Linking. What about linking one document to another? At first glance, everything that someone publishes on the Web is put there so that other people can see it. So it should be perfectly OK to link to that material, since that just helps others it, right? Not so fast. While most uses of linking are quite ethical, there are a number of exceptions.

We've already talked about copying a document wholesale, and learned that it would violate copyright. This same copyright protection extends to a list of "cool links." However, it is probably not a copyright violation to select several of the links and incorporate them into your own list.

Another clearly unethical use of linking is to put links on your Web site to works that you know are infringements of copyright. Peter Scheuerman established LyricWeb to let users look for song lyrics that resided on other sites, some of which had not been authorized. But Warner Brothers/Chappell Music threatened him with legal action. Whatever legal sanctions may or may not be imposed, ethics dictates that a Webmaster take reasonable precautions to avoid linking to sites containing pirated material.

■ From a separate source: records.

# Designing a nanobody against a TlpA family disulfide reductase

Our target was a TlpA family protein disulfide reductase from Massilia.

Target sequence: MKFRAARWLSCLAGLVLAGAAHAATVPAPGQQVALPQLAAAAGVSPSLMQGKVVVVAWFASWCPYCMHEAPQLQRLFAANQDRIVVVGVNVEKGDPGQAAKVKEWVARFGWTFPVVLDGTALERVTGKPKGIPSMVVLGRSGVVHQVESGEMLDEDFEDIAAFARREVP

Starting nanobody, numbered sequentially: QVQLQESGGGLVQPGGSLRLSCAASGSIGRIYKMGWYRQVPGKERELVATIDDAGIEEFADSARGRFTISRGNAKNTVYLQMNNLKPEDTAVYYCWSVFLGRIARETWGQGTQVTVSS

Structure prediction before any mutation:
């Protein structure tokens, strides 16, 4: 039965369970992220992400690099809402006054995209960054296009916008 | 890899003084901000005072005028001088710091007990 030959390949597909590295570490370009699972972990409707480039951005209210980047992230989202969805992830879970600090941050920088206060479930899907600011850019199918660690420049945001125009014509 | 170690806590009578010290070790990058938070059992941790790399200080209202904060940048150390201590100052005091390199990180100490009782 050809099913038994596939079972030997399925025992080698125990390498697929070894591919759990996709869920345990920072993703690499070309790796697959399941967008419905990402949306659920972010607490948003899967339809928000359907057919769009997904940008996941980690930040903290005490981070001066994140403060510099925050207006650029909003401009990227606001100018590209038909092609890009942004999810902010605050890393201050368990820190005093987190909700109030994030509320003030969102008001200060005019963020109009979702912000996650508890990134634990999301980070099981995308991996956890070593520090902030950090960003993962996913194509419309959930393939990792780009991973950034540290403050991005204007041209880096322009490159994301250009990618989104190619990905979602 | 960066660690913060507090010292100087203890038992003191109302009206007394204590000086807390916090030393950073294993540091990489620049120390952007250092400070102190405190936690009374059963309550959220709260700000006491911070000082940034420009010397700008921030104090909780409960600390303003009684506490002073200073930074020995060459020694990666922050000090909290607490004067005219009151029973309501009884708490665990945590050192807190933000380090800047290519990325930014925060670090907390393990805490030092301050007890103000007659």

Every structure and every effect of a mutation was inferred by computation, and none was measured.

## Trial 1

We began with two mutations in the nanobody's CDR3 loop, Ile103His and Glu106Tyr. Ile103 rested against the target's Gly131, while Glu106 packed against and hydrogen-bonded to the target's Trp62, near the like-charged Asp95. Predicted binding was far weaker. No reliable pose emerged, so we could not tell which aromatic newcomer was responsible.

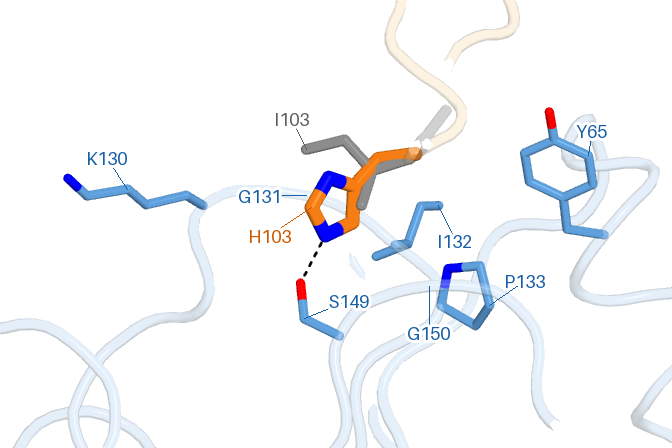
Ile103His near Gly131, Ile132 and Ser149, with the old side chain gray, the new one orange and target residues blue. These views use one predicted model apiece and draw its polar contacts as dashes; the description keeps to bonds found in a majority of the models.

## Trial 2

Some of the other legal challenges to linking revolve around using links to bypass advertising. Thus, in Scotland, the Shetland Times sued the Shetland News, which was operating its own Web site that contained links to the Times coverage of certain news stories. The Times claimed that the News was linking to their site because they lacked the resources to do their own reporting, and complained that the links bypassed the advertising on the Times ' front page. The suit was settled out of court, with the News agreeing to post "A Shetland Times Story" on each story that it used from the Times, with a link to the Times's Web site.

Probably the most celebrated case involving advertising is the case of Ticketmaster v. Microsoft , where the entertainment giant sued the software behemoth for linking to pages deep within Ticketmaster's Web site, thereby bypassing the advertising on Ticketmaster's homepage. The case was settled out of court in February 1999. Terms of the settlement were not disclosed, but Microsoft removed its "deeplinks" to pages deep within the Ticketmaster Web site.

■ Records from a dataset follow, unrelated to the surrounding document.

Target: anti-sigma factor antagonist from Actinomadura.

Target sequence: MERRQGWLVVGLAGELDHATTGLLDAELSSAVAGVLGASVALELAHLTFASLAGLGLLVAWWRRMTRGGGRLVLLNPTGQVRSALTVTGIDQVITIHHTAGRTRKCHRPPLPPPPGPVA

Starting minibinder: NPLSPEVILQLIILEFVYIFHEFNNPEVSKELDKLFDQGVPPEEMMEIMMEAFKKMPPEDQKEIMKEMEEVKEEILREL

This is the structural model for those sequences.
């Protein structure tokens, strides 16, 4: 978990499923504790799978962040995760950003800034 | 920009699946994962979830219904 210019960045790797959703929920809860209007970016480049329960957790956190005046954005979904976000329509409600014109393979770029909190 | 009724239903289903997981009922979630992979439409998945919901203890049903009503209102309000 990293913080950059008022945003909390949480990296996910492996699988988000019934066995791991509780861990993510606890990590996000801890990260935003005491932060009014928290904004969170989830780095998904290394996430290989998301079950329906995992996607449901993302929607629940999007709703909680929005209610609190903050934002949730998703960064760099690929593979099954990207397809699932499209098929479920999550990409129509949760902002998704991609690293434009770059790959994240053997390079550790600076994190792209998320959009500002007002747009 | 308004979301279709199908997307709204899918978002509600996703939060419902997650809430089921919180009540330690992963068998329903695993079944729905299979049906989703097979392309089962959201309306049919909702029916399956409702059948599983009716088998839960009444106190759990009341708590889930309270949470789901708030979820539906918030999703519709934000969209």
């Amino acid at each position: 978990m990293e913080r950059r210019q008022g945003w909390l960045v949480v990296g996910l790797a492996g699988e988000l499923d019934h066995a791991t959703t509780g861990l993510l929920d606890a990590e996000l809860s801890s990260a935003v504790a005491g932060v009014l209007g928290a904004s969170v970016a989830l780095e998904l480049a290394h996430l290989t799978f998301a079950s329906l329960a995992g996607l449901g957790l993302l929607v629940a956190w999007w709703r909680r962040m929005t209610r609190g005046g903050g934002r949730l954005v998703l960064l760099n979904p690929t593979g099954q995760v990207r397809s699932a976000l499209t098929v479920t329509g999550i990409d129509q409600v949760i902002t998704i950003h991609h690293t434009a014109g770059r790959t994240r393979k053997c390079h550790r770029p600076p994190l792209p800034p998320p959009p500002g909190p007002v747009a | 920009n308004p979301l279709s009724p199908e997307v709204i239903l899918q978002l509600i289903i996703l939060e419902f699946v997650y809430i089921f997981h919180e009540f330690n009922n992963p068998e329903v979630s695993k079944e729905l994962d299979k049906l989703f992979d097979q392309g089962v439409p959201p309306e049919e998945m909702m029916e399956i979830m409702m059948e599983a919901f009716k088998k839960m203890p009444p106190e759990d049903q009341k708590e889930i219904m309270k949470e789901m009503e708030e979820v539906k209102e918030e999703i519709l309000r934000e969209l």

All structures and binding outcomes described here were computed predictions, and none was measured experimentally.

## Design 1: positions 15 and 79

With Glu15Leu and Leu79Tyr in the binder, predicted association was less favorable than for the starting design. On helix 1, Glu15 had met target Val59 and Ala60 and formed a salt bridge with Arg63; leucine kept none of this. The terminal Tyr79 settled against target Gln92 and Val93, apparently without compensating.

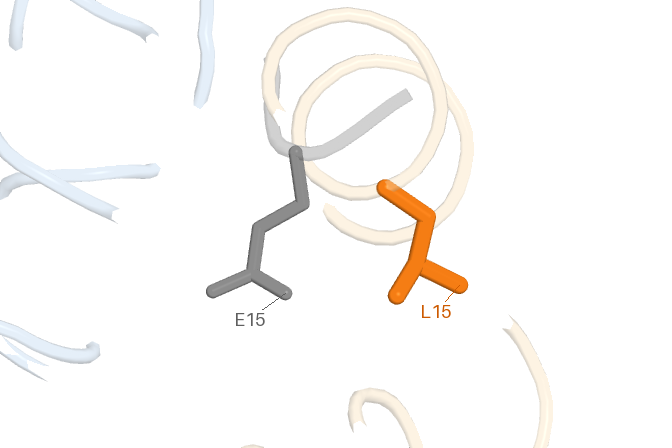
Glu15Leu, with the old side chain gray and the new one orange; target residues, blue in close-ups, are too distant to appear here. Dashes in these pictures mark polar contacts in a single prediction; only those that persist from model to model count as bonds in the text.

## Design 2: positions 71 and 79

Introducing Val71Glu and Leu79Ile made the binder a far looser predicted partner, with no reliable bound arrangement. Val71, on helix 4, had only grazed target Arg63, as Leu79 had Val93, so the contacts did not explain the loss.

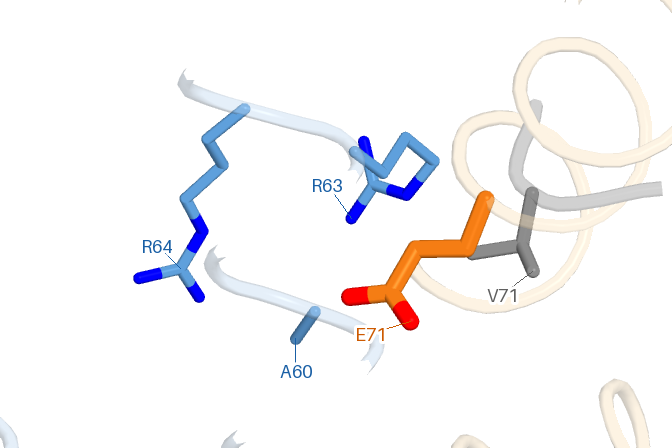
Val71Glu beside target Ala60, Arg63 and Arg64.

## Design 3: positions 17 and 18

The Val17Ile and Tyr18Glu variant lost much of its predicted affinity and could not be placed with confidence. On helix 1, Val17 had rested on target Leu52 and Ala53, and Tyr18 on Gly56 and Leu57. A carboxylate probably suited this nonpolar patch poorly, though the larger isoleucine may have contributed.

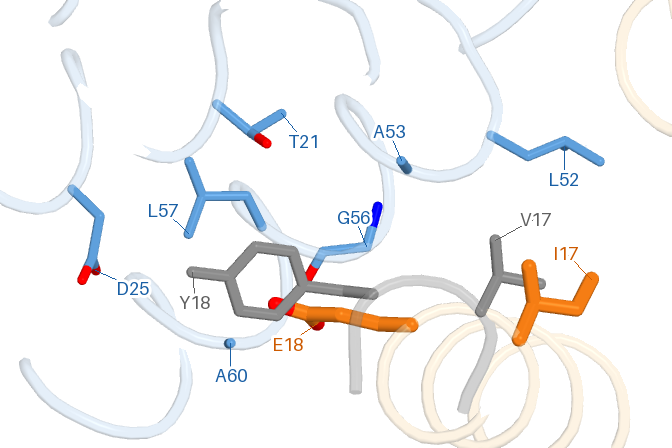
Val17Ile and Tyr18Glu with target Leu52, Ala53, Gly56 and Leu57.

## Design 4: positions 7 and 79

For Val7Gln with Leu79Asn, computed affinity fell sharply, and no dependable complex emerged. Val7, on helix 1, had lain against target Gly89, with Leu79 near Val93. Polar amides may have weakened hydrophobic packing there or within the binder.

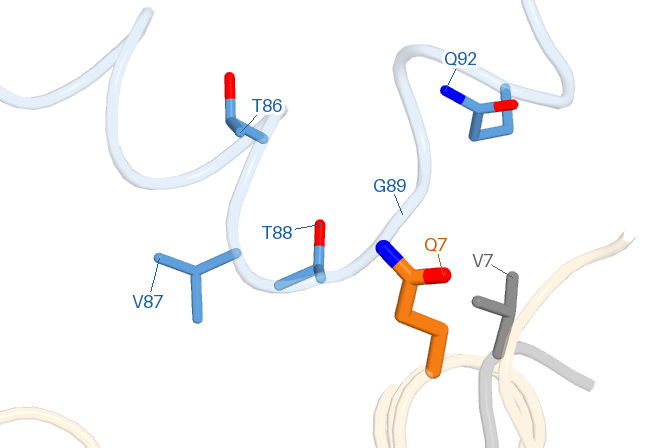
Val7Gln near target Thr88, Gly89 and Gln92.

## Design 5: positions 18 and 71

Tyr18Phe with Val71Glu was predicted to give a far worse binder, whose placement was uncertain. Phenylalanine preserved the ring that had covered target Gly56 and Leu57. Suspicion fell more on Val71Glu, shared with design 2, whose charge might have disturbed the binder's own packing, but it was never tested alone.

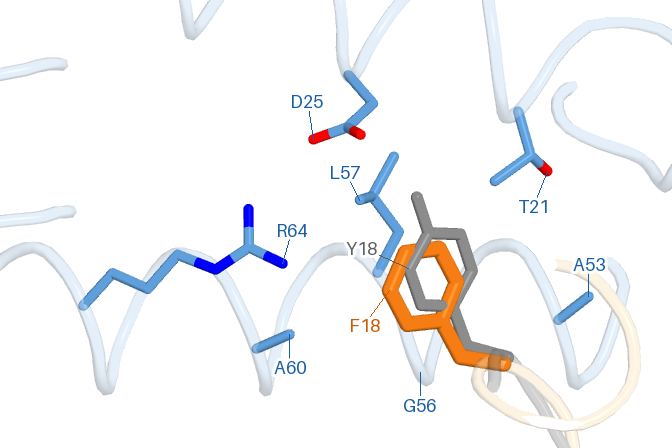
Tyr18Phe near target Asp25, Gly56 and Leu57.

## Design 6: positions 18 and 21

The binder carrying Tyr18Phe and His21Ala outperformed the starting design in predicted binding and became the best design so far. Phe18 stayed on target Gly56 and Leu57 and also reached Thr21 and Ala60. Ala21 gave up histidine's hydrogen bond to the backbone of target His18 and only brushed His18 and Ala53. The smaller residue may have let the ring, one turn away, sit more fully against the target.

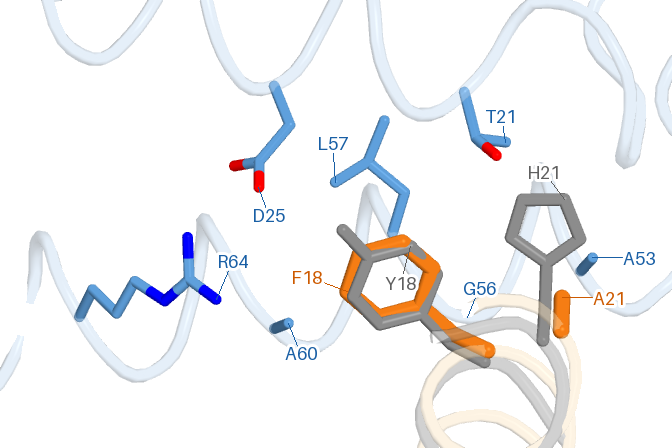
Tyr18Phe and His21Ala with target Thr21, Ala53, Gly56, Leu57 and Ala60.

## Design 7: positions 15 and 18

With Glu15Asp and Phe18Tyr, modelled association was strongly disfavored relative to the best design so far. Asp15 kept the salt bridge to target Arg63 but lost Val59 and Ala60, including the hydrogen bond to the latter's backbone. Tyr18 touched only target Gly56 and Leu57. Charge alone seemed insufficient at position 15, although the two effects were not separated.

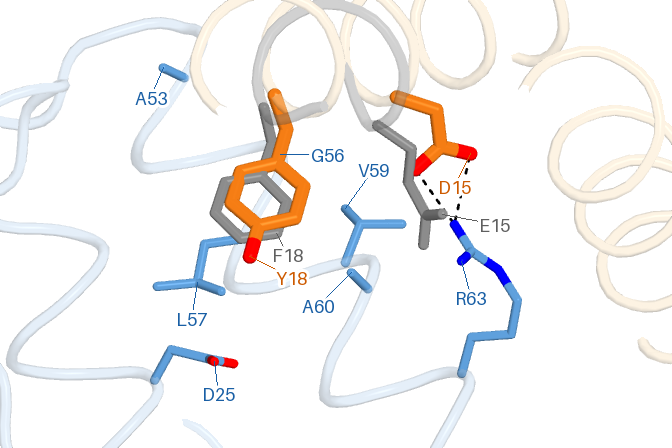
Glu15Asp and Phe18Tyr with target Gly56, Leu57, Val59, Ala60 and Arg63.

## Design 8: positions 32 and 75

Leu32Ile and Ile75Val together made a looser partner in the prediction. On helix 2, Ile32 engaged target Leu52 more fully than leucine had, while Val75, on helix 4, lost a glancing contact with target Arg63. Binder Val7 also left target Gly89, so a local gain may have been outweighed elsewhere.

A twist on bypassed advertising is the TotalNews case. TotalNews used frames to link to content provided by news organizations such as CNN, Time-Warner, and MSNBC. The suits said that by placing the organizations' content in frames on TotalNews's site, TotalNews created confusion about the source of the content. They also objected to TotalNews putting their own advertising in other frames of the browser window. Thus, the issue was added advertising rather than bypassed advertising. TotalNews reached an agreement with the complaining parties by agreeing not to display their content in frames. Now, TotalNews opens a separate window to display the stories from these organizations.

Another way to employ linking unethically would be to use it to levy an implicit charge against the creator of another Web page. An example would be a page containing links to "Shopowners who bribed the board of zoning appeals," where small-business Web sites were linked to without any proof that they were in fact guilty of the alleged crime. In legal terms, this would constitute defamation .

The right to link continues to be in flux. Last year, National Public Radio asserted the right to decide whether any other Web page could link to its site. Commentators suggested that this seriously threatens the usefulness of the Web. A week later, NPR rescinded this policy.

In this week's lecture, we have examined the issues involving copyright of electronic material. We found that to post a copyrighted work on the Web, permission from the copyright holder is usually needed. There is a fair-use exemption, which is applicable in cases of criticism, parody, and for a lot of educational uses. However, this is an area in which the law is evoloving and courts have great latitude, so it is often difficult to decide what is clearly legal. We also examined the ethics of linking, and discovered that, while linking is usually ethical, there are cases in which it is not, e.g., if illegal copies are linked to or if advertising is bypassed.